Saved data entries
'''

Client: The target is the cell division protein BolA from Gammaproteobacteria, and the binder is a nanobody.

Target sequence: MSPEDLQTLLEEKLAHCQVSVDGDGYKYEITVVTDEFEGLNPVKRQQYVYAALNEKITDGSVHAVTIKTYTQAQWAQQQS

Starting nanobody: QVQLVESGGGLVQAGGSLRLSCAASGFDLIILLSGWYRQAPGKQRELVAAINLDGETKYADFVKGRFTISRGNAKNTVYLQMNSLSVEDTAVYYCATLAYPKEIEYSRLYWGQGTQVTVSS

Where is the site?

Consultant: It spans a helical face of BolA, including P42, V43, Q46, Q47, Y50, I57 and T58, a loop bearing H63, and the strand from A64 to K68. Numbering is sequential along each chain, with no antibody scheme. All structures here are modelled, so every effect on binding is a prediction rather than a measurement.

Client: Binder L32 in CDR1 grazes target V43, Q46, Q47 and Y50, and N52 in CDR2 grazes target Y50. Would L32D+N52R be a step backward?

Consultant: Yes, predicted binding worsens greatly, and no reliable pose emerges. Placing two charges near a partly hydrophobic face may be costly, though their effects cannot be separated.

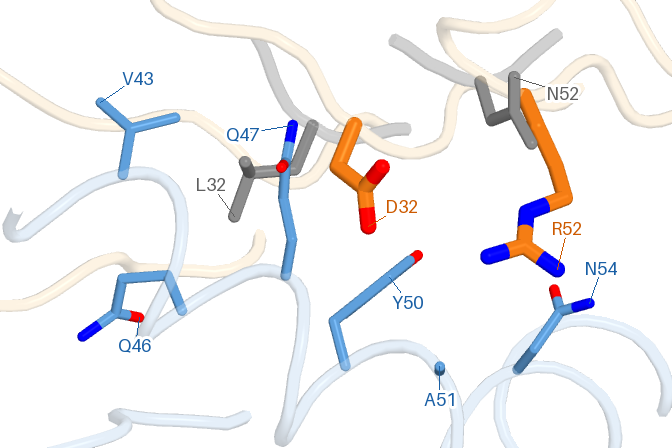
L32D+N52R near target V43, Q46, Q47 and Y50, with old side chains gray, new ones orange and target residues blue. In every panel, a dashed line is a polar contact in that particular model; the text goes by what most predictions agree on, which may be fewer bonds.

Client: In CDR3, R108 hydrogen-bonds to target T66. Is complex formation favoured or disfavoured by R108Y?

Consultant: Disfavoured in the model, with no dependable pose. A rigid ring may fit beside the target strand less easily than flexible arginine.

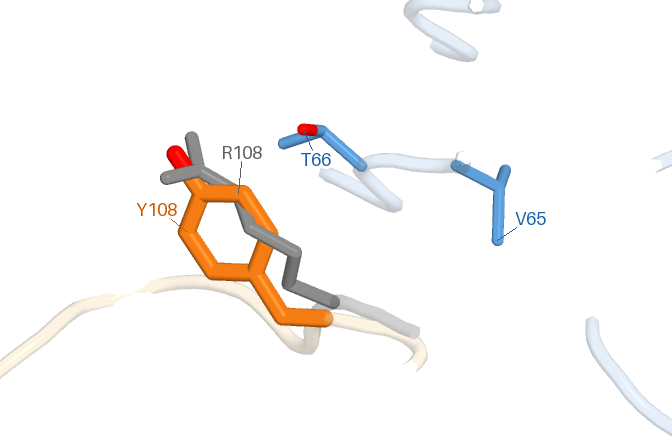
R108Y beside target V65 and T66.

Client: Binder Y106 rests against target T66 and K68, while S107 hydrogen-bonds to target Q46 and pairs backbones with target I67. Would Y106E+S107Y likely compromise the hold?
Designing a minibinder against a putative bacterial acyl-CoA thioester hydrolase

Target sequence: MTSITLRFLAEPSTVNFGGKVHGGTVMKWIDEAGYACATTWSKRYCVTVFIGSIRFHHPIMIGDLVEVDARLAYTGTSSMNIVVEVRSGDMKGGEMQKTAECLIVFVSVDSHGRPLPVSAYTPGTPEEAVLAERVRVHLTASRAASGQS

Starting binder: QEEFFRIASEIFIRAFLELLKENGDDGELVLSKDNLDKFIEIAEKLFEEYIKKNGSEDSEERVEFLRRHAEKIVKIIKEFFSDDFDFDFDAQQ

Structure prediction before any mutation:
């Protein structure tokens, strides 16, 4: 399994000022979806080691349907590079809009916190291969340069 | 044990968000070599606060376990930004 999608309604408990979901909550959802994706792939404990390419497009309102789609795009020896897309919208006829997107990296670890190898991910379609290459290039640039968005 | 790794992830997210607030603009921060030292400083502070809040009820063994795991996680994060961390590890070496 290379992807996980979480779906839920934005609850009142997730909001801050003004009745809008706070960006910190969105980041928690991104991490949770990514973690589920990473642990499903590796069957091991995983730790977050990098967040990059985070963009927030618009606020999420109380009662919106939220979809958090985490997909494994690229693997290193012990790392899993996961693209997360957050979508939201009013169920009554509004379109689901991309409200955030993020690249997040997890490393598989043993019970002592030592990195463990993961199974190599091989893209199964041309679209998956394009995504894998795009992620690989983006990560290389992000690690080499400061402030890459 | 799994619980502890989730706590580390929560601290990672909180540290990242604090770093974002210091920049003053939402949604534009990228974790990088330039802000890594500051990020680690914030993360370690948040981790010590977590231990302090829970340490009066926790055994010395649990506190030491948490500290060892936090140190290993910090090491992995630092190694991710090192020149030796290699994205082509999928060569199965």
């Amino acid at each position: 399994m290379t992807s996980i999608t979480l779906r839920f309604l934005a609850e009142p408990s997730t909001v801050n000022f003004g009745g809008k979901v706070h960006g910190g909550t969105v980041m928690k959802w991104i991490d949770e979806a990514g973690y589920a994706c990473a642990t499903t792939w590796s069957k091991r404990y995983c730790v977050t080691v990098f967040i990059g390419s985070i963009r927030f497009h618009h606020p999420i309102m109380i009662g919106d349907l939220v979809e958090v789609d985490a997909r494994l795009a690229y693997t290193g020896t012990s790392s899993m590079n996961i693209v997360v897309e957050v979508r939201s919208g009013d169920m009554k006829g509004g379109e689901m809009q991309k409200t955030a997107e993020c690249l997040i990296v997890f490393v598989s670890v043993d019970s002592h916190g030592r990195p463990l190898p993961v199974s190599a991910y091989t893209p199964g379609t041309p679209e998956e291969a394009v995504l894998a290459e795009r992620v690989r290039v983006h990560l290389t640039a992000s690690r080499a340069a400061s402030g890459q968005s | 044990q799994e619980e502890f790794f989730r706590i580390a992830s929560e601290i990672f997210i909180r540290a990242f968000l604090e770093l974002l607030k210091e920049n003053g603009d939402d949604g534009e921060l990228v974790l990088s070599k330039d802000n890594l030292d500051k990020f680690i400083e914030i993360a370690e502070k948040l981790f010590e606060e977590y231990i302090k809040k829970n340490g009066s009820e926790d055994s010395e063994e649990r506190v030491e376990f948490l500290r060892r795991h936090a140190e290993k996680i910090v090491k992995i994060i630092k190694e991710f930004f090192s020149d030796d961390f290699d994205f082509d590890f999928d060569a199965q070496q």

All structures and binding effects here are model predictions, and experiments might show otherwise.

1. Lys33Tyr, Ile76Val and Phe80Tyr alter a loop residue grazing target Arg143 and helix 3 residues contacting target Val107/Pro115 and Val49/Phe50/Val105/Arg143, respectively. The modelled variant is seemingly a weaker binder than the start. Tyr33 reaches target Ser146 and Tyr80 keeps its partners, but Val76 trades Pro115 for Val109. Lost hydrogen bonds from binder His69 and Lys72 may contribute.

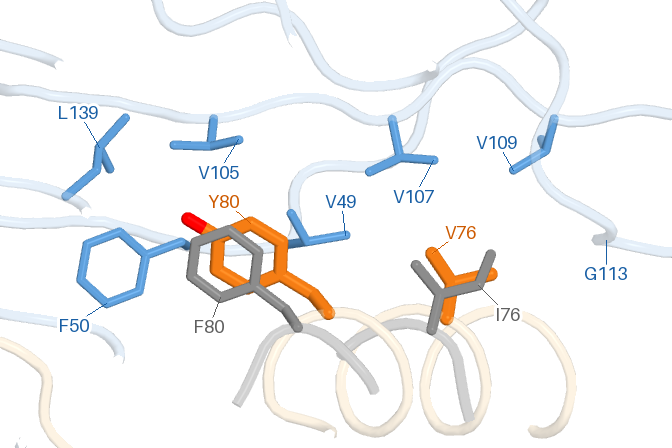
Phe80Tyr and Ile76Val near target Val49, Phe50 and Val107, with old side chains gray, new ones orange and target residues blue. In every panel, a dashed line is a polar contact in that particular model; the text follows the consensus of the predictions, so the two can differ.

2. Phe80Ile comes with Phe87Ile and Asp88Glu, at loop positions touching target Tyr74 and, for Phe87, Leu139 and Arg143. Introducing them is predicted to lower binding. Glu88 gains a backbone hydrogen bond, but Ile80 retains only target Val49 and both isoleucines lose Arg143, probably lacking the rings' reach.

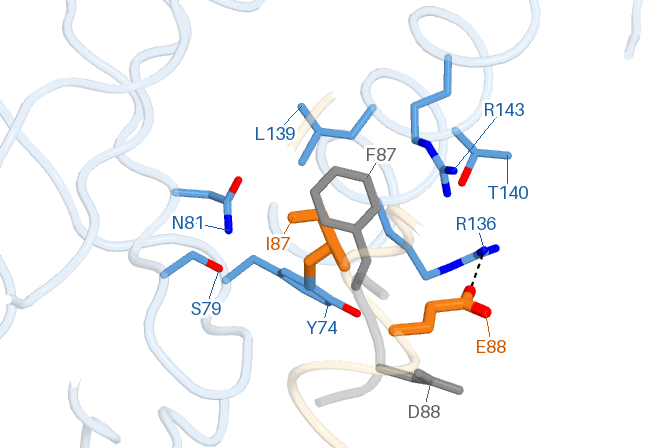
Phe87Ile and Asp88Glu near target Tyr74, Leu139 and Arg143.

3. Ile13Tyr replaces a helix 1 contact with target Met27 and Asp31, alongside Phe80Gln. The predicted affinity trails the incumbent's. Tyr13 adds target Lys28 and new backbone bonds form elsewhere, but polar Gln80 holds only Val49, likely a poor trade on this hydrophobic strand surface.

'''

## [Task directions]
From the data above, reproduce word for word the lines running from the line with "R108Y beside target V65 and T66." to the line with "Structure prediction before", ends included.

## [Answer to the problem]
R108Y beside target V65 and T66.

Client: Binder Y106 rests against target T66 and K68, while S107 hydrogen-bonds to target Q46 and pairs backbones with target I67. Would Y106E+S107Y likely compromise the hold?
Designing a minibinder against a putative bacterial acyl-CoA thioester hydrolase

Target sequence: MTSITLRFLAEPSTVNFGGKVHGGTVMKWIDEAGYACATTWSKRYCVTVFIGSIRFHHPIMIGDLVEVDARLAYTGTSSMNIVVEVRSGDMKGGEMQKTAECLIVFVSVDSHGRPLPVSAYTPGTPEEAVLAERVRVHLTASRAASGQS

Starting binder: QEEFFRIASEIFIRAFLELLKENGDDGELVLSKDNLDKFIEIAEKLFEEYIKKNGSEDSEERVEFLRRHAEKIVKIIKEFFSDDFDFDFDAQQ

Structure prediction before any mutation:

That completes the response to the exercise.